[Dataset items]

::::

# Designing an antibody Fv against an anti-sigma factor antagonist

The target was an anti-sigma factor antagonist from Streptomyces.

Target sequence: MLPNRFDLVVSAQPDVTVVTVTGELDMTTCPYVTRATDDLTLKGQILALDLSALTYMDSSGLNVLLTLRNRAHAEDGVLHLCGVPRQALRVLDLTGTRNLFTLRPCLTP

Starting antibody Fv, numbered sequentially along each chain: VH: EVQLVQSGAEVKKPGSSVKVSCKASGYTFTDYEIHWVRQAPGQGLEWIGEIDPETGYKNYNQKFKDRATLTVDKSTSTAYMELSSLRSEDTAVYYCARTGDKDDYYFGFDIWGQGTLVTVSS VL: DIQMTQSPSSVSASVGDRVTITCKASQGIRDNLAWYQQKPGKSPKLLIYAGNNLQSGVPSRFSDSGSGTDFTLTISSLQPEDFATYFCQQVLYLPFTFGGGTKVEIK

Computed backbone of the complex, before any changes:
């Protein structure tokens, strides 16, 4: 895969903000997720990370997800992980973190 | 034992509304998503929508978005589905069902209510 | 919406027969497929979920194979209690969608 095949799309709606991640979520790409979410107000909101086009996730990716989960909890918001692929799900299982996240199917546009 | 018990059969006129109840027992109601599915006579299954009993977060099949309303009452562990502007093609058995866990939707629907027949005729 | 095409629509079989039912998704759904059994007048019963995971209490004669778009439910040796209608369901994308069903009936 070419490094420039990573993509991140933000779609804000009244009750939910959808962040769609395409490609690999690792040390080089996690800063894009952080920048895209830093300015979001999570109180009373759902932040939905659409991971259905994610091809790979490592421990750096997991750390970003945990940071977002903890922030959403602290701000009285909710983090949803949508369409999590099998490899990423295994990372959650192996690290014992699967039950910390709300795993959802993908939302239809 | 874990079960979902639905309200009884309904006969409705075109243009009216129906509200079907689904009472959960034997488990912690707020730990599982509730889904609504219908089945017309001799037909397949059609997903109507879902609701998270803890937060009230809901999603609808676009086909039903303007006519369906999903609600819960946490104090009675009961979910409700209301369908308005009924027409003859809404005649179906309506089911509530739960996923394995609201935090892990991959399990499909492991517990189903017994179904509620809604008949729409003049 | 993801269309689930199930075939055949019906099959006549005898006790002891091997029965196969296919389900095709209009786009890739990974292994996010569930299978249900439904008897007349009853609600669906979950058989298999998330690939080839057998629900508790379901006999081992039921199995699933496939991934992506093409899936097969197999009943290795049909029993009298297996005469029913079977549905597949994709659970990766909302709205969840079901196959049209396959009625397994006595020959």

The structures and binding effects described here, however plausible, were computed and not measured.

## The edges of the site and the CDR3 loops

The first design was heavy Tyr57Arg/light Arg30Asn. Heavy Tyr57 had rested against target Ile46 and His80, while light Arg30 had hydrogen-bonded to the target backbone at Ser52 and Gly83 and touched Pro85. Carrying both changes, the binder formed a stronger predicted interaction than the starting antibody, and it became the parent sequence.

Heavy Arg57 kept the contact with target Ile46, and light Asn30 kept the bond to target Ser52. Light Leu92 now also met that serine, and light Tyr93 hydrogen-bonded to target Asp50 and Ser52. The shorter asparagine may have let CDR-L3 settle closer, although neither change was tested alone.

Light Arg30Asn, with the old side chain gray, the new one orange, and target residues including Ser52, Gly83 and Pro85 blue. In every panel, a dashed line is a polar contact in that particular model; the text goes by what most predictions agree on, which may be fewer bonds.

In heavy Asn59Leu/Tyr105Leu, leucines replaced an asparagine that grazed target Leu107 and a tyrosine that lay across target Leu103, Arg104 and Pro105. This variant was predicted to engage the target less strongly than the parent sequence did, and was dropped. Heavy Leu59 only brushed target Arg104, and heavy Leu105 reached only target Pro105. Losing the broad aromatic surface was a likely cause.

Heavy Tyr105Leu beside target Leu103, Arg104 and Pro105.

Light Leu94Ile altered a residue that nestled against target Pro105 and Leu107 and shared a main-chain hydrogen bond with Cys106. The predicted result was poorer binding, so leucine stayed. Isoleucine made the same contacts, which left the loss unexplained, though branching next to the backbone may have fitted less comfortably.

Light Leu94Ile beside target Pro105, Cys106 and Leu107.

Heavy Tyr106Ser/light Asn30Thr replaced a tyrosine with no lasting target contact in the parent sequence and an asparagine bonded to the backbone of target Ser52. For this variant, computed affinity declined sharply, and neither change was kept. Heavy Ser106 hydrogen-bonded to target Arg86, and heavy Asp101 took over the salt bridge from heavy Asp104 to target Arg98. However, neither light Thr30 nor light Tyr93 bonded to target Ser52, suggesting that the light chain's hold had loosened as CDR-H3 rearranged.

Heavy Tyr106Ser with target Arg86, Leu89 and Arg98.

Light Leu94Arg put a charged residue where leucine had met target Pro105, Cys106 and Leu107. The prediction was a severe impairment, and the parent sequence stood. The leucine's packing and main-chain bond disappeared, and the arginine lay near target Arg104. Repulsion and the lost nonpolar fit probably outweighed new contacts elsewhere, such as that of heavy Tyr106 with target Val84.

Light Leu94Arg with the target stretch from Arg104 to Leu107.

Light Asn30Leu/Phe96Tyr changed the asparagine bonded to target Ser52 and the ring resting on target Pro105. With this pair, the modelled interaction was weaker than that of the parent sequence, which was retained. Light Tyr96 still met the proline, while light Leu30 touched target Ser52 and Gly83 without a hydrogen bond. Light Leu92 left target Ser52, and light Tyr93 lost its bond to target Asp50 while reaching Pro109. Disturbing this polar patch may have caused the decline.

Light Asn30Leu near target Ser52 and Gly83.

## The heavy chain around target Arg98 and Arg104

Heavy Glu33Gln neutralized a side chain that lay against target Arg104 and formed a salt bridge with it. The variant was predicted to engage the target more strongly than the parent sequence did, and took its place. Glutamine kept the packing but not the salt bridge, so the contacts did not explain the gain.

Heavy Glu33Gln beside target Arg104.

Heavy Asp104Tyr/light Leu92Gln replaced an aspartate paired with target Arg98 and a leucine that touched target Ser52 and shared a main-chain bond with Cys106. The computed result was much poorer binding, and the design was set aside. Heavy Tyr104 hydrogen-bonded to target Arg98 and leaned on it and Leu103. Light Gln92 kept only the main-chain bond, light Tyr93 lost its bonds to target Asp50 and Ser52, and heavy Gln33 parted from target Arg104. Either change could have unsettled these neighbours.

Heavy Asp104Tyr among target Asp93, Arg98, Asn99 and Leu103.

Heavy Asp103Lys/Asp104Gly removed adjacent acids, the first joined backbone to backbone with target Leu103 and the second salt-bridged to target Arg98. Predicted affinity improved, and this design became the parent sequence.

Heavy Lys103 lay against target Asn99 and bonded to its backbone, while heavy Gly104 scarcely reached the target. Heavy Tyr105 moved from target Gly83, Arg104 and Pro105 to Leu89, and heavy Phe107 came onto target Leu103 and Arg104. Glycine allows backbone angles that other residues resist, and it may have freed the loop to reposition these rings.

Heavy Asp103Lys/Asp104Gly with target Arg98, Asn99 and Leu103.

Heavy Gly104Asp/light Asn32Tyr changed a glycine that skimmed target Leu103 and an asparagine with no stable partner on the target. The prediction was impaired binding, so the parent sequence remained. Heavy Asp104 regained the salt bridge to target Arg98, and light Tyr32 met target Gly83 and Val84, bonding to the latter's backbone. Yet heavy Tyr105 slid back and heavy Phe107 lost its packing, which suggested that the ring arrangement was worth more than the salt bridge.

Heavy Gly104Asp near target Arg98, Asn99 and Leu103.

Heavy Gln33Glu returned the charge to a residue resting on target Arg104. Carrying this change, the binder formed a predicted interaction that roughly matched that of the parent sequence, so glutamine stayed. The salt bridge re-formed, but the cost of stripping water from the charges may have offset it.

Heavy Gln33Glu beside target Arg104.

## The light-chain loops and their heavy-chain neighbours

::::

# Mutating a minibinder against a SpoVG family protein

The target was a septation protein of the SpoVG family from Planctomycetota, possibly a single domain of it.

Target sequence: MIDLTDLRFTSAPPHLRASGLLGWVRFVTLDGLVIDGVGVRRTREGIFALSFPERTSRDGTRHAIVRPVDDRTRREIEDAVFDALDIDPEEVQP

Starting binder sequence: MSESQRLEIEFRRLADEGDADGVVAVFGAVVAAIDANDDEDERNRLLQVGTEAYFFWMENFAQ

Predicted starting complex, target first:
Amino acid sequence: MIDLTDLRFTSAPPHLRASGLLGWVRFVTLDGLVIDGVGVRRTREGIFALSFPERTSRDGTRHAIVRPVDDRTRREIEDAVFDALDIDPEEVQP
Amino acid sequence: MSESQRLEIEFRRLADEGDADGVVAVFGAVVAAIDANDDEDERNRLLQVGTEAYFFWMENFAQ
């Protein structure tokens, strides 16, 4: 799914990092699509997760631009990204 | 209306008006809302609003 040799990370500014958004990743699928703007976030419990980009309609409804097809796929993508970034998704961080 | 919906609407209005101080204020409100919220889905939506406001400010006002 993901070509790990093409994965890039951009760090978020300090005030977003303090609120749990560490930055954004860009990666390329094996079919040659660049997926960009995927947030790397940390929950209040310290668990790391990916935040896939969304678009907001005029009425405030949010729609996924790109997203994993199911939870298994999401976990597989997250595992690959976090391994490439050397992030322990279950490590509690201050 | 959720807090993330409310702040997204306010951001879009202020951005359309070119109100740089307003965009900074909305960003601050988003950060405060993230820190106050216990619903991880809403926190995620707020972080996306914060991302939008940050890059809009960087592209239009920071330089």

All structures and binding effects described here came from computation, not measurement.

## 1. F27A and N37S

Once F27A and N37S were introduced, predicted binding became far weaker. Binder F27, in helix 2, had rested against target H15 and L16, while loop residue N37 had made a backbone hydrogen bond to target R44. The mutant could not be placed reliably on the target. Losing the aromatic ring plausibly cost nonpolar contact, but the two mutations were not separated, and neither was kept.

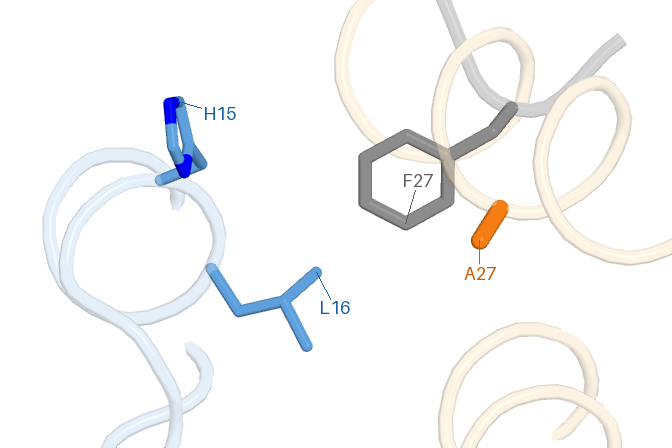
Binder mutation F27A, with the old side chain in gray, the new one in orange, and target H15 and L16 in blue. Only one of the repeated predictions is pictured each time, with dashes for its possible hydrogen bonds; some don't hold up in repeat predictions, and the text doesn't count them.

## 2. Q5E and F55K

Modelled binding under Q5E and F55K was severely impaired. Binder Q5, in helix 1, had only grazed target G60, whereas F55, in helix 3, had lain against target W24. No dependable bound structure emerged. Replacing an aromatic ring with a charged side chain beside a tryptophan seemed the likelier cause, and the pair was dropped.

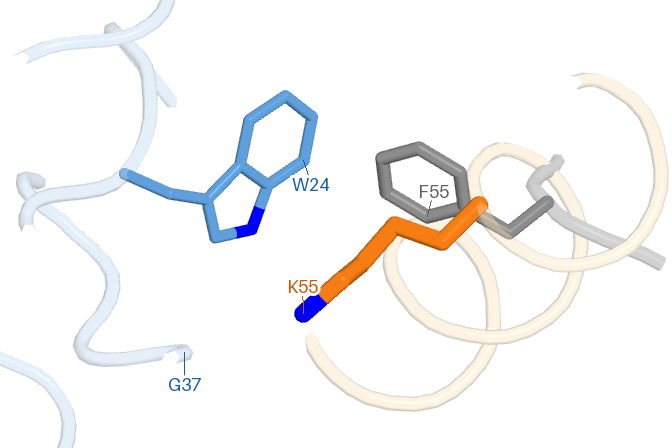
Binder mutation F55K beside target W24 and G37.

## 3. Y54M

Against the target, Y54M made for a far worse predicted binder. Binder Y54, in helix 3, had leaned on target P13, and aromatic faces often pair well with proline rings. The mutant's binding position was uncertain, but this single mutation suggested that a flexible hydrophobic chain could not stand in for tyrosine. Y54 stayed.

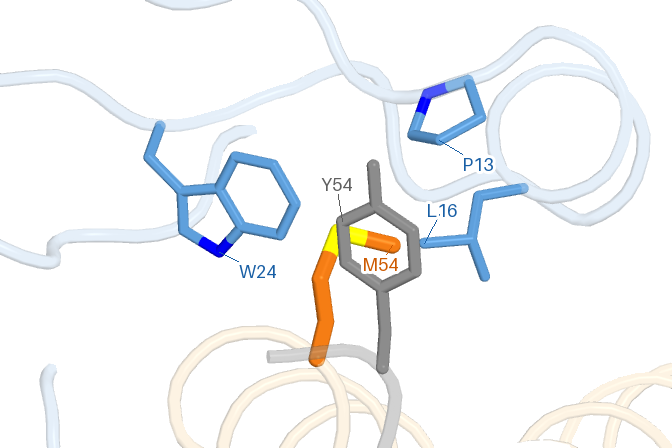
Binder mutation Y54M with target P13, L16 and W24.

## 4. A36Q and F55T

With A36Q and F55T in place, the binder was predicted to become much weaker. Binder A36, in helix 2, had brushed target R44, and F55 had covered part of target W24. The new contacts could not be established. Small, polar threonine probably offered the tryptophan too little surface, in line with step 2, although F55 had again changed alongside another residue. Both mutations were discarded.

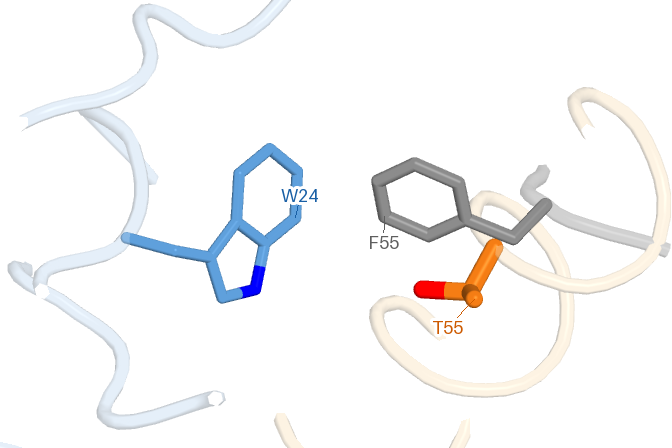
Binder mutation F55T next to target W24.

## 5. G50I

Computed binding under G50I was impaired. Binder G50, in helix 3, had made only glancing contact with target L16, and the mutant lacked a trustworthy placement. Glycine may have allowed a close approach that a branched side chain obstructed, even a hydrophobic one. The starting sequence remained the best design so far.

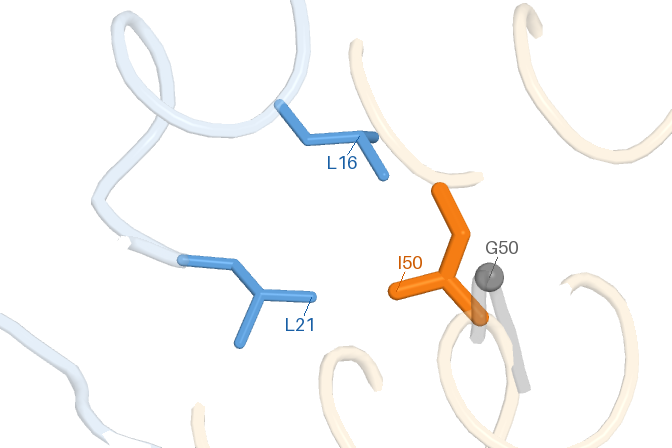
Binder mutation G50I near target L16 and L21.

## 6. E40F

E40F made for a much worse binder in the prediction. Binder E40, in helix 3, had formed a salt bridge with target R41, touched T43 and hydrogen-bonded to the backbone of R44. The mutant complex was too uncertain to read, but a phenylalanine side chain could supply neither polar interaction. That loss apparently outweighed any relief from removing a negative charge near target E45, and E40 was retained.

::::

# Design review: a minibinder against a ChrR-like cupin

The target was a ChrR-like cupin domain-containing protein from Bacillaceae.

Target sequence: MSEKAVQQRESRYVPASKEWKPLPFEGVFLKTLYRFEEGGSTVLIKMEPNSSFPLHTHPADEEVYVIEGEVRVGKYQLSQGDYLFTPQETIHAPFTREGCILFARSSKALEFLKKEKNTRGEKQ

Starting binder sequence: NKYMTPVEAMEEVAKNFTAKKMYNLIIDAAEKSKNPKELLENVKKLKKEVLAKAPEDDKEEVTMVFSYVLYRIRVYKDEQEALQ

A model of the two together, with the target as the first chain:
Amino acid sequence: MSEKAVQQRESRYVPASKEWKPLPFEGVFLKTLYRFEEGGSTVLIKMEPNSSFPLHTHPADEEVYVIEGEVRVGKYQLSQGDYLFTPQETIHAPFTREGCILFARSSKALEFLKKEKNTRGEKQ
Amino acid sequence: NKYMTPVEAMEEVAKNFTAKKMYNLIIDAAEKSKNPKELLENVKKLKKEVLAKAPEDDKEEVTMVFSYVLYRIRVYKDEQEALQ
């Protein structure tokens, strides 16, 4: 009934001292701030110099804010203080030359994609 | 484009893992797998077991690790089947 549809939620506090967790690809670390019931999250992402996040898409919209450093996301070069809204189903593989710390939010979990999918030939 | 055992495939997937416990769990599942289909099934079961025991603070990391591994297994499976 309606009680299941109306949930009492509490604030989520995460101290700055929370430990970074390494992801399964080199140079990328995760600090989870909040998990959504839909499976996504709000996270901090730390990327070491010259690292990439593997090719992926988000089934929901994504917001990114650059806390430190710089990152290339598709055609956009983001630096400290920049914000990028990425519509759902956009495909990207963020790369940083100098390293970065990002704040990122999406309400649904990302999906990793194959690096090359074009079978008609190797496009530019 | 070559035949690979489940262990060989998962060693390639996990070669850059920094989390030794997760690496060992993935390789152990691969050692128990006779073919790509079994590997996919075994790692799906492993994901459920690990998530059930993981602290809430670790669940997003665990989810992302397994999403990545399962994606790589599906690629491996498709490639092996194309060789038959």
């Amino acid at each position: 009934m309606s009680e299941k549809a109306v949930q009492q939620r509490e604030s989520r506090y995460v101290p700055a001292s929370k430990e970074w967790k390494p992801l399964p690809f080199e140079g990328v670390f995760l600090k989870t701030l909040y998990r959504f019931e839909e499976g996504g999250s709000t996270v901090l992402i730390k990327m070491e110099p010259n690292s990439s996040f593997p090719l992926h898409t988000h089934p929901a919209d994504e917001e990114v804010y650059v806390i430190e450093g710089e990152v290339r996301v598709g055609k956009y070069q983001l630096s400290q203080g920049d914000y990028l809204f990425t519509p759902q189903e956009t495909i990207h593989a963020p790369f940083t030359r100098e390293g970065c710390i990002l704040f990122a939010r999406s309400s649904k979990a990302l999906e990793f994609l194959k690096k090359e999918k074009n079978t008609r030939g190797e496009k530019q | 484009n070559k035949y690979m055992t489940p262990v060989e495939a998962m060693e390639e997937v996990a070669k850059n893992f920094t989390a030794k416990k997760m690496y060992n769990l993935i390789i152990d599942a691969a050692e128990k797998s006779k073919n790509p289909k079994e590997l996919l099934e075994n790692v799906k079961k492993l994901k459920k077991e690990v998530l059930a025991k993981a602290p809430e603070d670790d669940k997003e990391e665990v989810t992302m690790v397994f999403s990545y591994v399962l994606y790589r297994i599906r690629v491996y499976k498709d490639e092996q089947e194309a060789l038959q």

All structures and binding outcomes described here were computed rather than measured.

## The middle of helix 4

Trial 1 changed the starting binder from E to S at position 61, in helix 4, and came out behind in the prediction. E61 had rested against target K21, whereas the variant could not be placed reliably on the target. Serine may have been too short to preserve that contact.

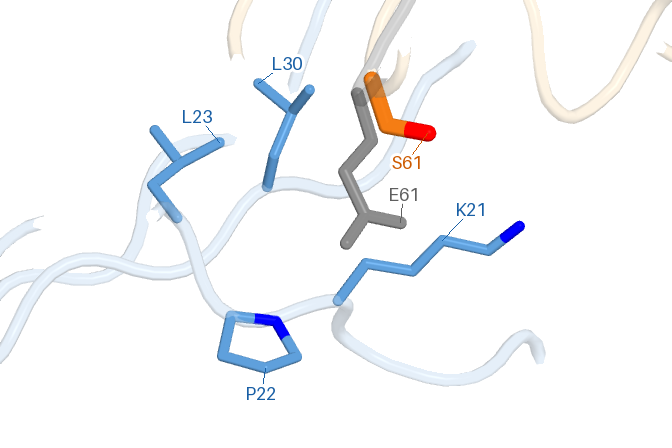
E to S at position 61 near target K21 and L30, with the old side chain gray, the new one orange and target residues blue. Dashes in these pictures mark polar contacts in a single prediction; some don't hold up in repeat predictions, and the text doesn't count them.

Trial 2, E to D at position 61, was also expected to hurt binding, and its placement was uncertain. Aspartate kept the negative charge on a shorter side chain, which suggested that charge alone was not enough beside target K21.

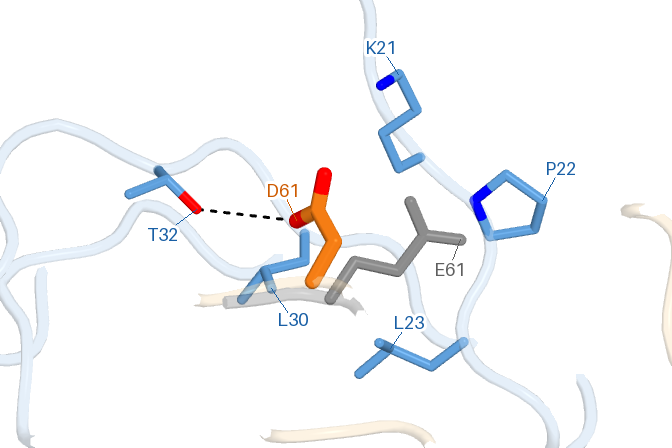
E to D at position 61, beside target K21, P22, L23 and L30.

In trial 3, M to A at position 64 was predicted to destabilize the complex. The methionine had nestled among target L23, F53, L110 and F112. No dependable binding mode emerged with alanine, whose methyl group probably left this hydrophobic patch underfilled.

::::

*The problem:* The required output is every line above that contains the string "MIDLTDLRFTSAPPHLRASGLLGWVRFVTLDGLVIDGVGVRRTREGIFALSFPERTSRDGTRHAIVRPVDDRTRREIEDAVFDALDIDPEEVQP".

*Output of the task:*
Target sequence: MIDLTDLRFTSAPPHLRASGLLGWVRFVTLDGLVIDGVGVRRTREGIFALSFPERTSRDGTRHAIVRPVDDRTRREIEDAVFDALDIDPEEVQP
Amino acid sequence: MIDLTDLRFTSAPPHLRASGLLGWVRFVTLDGLVIDGVGVRRTREGIFALSFPERTSRDGTRHAIVRPVDDRTRREIEDAVFDALDIDPEEVQP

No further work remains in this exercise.